В воскресенье, однако, о тонкостях речь не шла. Тугая толпа вломилась в магазин, чтобы принять участие в ритуальной разделке специально привезенного на самолете тунца.

Труп, уже без головы, лежал на украшенном эшафоте. Вокруг него ходил профессиональный рыбак, представлявший улов, не скрывая восхищения противником. Он походил на матадора, уложившего быка и теперь хвастающегося подвигом. Рыба и впрямь была чудом природы. 15 лет она, как «Наутилус», провела в семи морях, нигде не задерживаясь. (Тунец должен двигаться, чтоб не умереть). «Этого, — объяснил рыбак, — поймали правильно: не сетями, где напуганный косяк уродует себя в тесноте, а в единоборстве — на удочку. Последнюю неделю рыба прожила в прибрежных садках Испании, где вместо обычного меню из водянистых кальмаров ела деликатесы — сельдь и сардины».

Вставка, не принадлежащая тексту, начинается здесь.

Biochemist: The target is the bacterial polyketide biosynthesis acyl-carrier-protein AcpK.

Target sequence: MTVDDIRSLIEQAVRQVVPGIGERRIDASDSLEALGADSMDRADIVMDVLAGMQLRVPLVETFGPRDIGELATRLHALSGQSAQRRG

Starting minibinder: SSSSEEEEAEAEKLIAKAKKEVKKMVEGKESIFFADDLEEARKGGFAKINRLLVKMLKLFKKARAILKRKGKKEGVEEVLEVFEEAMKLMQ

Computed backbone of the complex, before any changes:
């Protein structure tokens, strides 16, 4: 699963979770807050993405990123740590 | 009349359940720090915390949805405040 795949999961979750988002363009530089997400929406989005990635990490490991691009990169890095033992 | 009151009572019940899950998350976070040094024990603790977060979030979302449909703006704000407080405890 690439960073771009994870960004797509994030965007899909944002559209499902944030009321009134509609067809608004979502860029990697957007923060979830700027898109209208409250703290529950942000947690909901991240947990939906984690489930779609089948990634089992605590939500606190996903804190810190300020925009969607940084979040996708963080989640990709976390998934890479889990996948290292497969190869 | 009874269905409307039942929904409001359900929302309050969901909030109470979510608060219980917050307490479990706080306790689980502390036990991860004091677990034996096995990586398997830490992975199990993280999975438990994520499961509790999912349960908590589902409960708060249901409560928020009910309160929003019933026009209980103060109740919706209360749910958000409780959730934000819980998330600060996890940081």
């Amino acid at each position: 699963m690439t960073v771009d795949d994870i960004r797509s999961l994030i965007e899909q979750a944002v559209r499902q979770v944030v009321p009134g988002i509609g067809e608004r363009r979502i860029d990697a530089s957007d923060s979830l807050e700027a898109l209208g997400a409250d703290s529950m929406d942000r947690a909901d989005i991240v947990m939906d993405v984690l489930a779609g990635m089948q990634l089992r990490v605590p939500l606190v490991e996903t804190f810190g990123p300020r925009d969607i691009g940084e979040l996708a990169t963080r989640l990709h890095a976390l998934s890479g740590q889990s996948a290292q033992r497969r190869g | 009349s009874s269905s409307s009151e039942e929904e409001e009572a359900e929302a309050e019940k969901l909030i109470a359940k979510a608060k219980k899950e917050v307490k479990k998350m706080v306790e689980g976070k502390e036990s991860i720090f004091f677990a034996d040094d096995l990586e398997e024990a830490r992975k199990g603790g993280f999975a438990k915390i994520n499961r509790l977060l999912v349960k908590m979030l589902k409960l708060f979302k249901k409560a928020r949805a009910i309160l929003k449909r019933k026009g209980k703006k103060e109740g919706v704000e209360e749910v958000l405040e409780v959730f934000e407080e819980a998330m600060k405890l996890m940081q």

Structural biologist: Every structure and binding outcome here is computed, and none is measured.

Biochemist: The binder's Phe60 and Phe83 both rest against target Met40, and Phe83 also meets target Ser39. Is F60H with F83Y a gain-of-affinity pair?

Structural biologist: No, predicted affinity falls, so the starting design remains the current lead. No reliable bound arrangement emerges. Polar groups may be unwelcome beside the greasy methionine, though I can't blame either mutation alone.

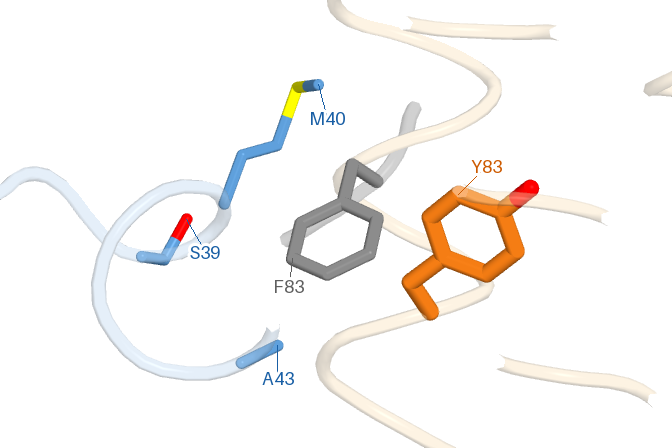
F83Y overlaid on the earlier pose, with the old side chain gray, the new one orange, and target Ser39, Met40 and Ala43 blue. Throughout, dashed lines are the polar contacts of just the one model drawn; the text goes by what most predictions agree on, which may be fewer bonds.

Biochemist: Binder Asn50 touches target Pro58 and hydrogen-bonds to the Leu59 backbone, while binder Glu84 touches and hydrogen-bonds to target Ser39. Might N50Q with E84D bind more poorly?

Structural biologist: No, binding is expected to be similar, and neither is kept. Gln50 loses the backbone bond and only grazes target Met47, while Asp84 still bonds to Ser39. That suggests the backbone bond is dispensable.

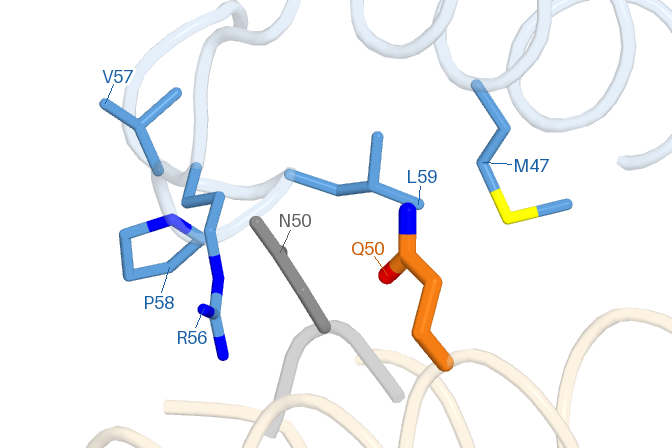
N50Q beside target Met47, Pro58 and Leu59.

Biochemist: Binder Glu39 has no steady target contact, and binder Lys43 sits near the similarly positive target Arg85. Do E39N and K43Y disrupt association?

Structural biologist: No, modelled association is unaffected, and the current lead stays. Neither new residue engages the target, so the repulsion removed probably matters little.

Как известно, чем лучше мы относимся к животным, тем они вкуснее. Когда пришла пора в этом убедиться, на спину 2,5-метрового тунца вскочил пожилой японец с тускло сверкнувшим мечом. Первым взмахом он отсек рыбью ключицу. Ее унесли сразу, видать, директору. Потом с хирургической точностью самурай рассек тело пополам, обтер меч и, коротко поклонившись, ушел восвояси, в Японию. Теперь на тушу набросились помощники. Длинными ложками они соскоблили мякоть с хребта. Это прежде меня расхватали знатоки. Вслед пошла алая спина — на суши. И, наконец, ножи дошли до живота: «чу-торо» — розовый ломоть с бледными прослойками, «о-торо» — сероватое брюшко тунца и драгоценный фокус праздника.

Схватив, сколько успел, я, урча, донес покупку до дома, чтобы правильно съесть. Такую рыбу нельзя, как это часто делают гайтаны-варвары, ни с чем смешивать. Соевый соус ей нужен не больше, чем черной икре. И уж тем более преступна мысль о хрене васаби, который нужен лишь тем, кого отпугивает сырая рыба (пусть едят воблу). Единственное дополнение — ломтик маринованного имбиря, чтобы оттенить паузы. Единственный гарнир — безраздельное внимание. Чем дороже кусок, тем труднее уловить его вкус. Красная часть тунца отдаленно напоминает семгу до засола. Белая — ближе к мороженому. Жирную плоть не нужно жевать — она тает на нёбе, как капли дождя. Это — не вкус, а призрак вкуса, может быть, его мираж. Чтобы осознать и зафиксировать ускользающий эффект, нужен не повар, а традиция.

В древней Японии есть особенно было нечего. Нищая буддийская страна, где рис считался роскошью, а мясо — грехом, только в море отводила душу (ее японцы, кстати сказать, помещают не в груди, а в животе, что объясняет процедуру харакири). Поэтому в Японии нет рыбных ресторанов — все рестораны рыбные. Но тунец и в их застолье играет главную — шаманскую — роль. Завораживая и опьяняя, он переносит нас на тот первобытный пир, что располагался между охотой и жертвоприношением.